OCA-B/Pou2af1 promotes autoimmune demyelination through control of stem-like CD4+ T cells [Relapse scRNAseq]

The identification of druggable therapeutic targets that preferentially promote autoimmunity remains a key goal in the field. Recent work shows that populations of memory/stem-like T cells drive autoimmunity, but the factors that generate and sustain these populations are incompletely understood. The lymphocyte-restricted transcriptional cofactor OCA-B/Pou2af1 is a regulator of CD4+ T cell memory. Here we show that T cell-intrinsic loss of OCA-B protects mice from experimental autoimmune encephalomyelitis (EAE) in both chronic and relapsing-remitting mouse models while preserving acute responses to infection with a neurotropic coronavirus. In adoptive transfer EAE driven by antigen re-encounter, T cell-specific OCA-B loss largely eliminates Th1- and Th17-mediated CNS infiltration, proinflammatory cytokine production and disease. Using an OCA-B-mCherry reporter mouse, we show that OCA-B expressing CD4+ T cells within the CNS of mice with EAE preferentially display a memory-like phenotype.
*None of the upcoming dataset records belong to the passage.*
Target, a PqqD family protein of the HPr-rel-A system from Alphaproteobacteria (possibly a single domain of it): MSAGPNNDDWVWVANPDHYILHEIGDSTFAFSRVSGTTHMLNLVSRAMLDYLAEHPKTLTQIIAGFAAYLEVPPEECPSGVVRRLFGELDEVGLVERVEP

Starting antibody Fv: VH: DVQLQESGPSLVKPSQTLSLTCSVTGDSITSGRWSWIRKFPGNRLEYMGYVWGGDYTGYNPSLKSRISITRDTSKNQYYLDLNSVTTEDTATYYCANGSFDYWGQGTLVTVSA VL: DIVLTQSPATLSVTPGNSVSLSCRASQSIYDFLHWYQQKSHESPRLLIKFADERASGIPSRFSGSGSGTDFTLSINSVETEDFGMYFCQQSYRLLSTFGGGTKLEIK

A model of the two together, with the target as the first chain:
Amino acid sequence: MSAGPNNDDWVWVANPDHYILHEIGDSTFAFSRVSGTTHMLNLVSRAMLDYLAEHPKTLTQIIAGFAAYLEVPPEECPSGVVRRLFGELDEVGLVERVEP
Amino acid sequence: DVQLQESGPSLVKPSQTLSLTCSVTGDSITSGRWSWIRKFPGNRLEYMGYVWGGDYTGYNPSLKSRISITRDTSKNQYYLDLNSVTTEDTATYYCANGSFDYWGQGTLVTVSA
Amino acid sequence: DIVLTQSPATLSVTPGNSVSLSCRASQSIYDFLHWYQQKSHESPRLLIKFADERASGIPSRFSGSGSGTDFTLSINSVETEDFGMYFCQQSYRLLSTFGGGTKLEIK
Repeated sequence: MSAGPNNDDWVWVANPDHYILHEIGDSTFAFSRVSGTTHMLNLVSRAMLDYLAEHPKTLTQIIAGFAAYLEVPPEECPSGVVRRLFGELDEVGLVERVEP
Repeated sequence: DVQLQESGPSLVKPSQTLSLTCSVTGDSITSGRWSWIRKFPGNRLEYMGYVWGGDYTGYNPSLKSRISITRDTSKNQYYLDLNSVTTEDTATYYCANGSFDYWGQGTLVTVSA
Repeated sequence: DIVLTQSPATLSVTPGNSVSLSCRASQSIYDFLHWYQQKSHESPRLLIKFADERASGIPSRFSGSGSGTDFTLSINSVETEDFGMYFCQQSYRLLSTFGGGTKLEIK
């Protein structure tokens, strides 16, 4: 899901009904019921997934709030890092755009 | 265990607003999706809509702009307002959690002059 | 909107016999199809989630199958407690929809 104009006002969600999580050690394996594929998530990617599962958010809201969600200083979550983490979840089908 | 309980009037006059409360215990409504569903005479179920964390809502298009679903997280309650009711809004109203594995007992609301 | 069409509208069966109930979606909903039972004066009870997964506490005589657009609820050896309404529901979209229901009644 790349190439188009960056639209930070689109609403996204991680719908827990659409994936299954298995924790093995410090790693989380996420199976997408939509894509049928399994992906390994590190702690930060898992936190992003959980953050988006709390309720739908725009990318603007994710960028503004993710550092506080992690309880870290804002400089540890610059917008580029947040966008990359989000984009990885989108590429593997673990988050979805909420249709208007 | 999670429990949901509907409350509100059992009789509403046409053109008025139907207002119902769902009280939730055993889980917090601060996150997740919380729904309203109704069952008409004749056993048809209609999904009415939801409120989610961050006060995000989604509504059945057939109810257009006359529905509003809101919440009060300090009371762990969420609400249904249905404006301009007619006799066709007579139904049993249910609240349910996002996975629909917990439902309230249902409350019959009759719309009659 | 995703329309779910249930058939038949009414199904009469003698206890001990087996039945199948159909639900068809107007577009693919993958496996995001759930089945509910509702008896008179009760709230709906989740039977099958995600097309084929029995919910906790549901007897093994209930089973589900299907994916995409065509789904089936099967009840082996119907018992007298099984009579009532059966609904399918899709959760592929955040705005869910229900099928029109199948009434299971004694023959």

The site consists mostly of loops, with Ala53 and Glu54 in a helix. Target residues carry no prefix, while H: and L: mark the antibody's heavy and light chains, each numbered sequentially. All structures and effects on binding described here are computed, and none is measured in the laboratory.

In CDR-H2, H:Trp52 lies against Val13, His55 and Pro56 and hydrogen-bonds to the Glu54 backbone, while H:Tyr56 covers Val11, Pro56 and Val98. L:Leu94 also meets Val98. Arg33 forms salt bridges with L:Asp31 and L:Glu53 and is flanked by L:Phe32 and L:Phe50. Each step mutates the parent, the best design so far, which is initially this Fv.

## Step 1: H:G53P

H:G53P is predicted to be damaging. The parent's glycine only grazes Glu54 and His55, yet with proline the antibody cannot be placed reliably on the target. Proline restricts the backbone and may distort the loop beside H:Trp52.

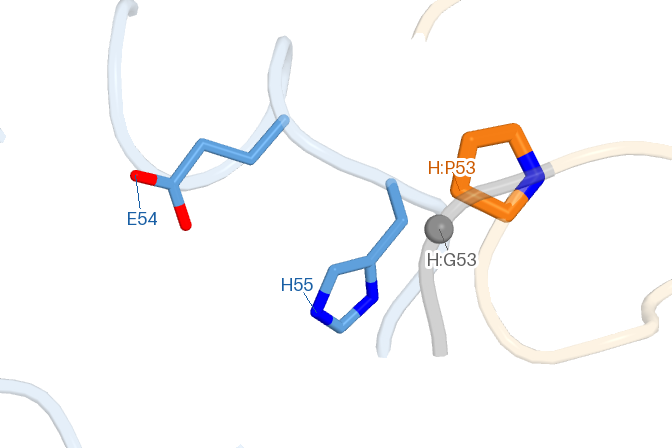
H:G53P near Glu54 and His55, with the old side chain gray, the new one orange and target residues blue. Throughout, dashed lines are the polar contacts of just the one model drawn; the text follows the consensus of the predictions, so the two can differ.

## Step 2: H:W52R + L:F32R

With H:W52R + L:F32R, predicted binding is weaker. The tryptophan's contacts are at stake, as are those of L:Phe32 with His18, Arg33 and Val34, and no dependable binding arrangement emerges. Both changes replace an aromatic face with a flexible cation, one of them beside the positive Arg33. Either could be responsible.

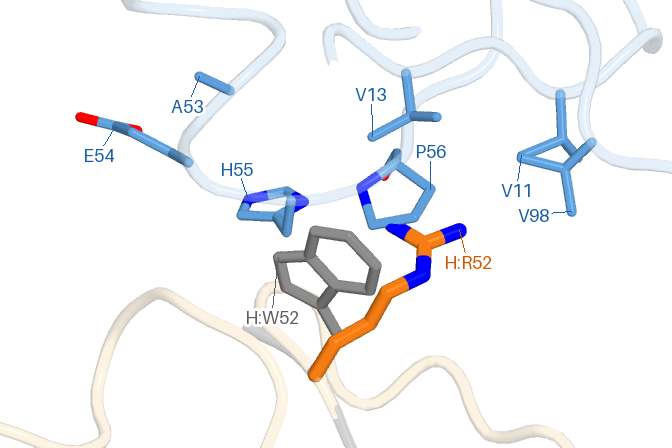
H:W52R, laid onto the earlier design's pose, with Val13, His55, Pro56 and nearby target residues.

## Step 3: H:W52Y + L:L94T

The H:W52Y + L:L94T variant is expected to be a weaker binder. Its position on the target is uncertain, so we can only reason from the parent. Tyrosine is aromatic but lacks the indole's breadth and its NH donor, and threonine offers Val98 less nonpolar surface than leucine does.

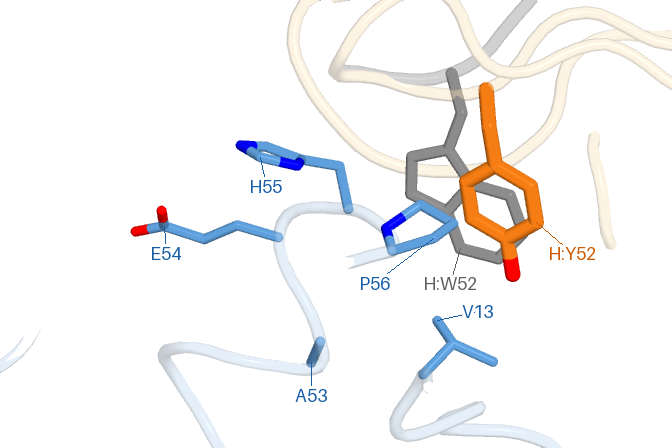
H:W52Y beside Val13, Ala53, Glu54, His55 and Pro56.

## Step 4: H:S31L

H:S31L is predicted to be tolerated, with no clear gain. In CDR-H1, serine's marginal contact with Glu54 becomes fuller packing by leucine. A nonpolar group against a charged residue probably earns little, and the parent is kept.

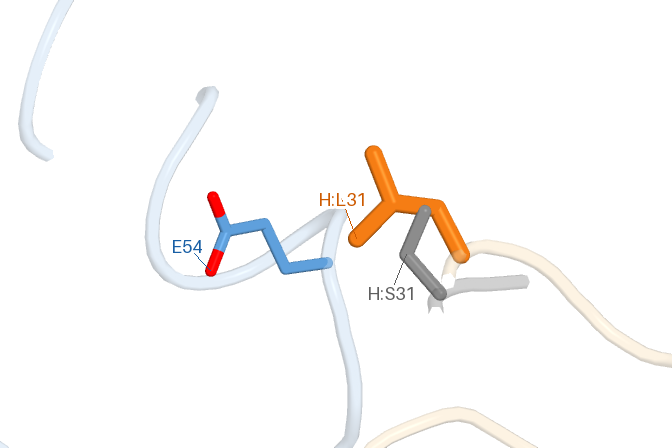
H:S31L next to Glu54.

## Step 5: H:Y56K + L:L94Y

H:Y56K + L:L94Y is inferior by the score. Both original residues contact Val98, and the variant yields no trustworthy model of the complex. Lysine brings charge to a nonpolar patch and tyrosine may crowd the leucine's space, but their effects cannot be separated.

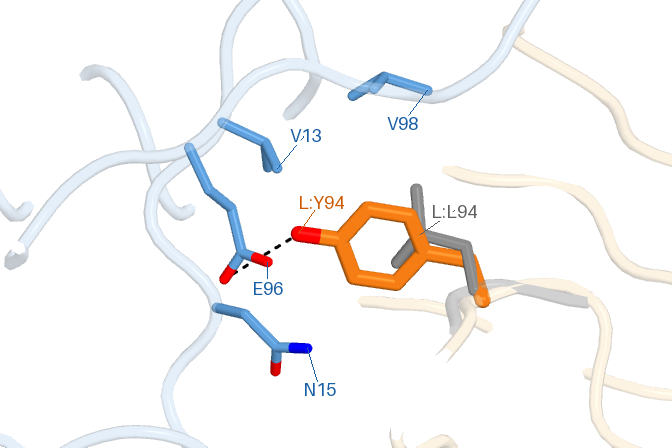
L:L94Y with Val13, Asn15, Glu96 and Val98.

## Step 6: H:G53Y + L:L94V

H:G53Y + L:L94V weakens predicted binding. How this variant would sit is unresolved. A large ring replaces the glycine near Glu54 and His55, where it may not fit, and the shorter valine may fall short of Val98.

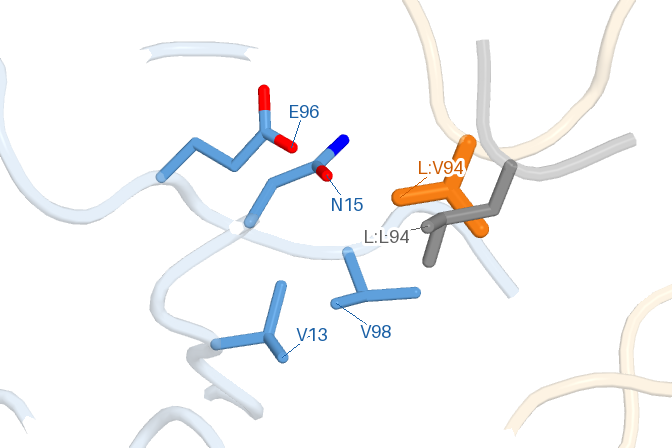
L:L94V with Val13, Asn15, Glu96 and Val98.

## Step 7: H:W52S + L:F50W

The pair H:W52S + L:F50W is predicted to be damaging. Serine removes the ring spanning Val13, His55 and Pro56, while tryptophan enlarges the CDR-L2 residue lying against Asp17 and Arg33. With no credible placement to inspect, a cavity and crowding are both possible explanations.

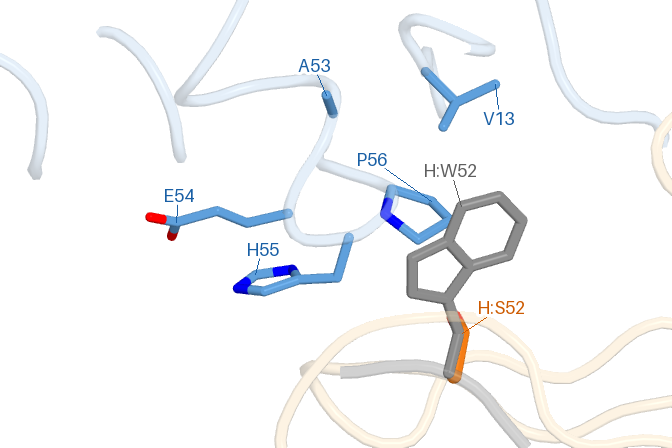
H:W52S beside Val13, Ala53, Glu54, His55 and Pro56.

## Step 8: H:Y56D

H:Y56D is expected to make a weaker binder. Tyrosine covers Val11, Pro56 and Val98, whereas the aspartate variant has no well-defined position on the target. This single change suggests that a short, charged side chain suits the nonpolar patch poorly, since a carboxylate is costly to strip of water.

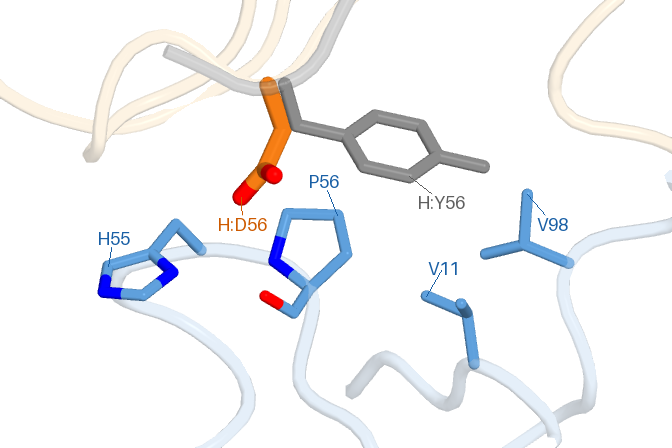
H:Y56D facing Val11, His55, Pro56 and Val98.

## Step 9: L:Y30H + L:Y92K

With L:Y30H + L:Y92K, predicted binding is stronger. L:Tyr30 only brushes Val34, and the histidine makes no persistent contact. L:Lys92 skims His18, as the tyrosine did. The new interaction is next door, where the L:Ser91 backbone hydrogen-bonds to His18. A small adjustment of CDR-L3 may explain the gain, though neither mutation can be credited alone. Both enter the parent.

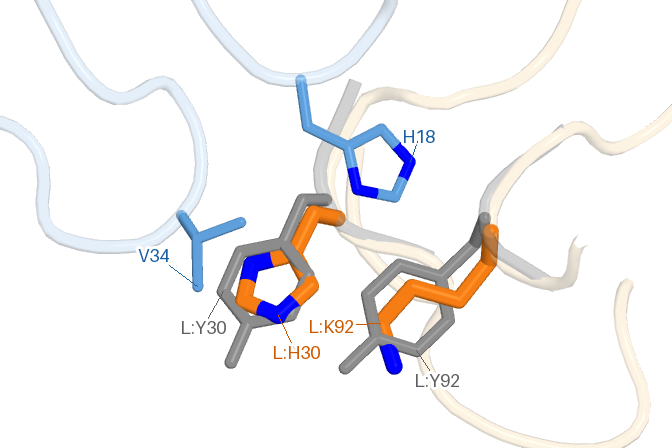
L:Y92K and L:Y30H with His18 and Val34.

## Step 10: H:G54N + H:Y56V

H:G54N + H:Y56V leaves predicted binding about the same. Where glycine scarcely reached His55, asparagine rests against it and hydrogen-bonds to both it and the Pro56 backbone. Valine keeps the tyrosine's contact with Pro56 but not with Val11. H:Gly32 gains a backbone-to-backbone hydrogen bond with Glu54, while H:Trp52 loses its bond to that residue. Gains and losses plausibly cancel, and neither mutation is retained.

Transferring these OCA-Bhi memory-like CD4+ T cells preferentially confers disease, identifying OCA-B as a marker of encephalitogenic autoreactive CD4+ T cells. Notably, in a relapsing-remitting EAE model, OCA-B T cell-deficient mice show specific protection at relapse, highlighting the potential to target OCA-B in MS patients to limit disease progression. During remission, OCA-B promotes the expression of Tcf7, Slamf6, and Sell in proliferating T cell populations. At relapse, OCA-B loss results in the accumulation of an immunomodulatory CD4+ T cell population expressing Ccr9 and Bach2. These results highlight OCA-B as a driver of pathogenic stem-like T cells responsible for relapse and promising MS therapeutic target. NOD Ocab(fl/fl) and Ocab(fl/fl);CD4-Cre mice were induced with EAE. At disease relapse, brain and spinal cord CD3e+ cells were isolated by FACS and processed for single cell RNA sequencing.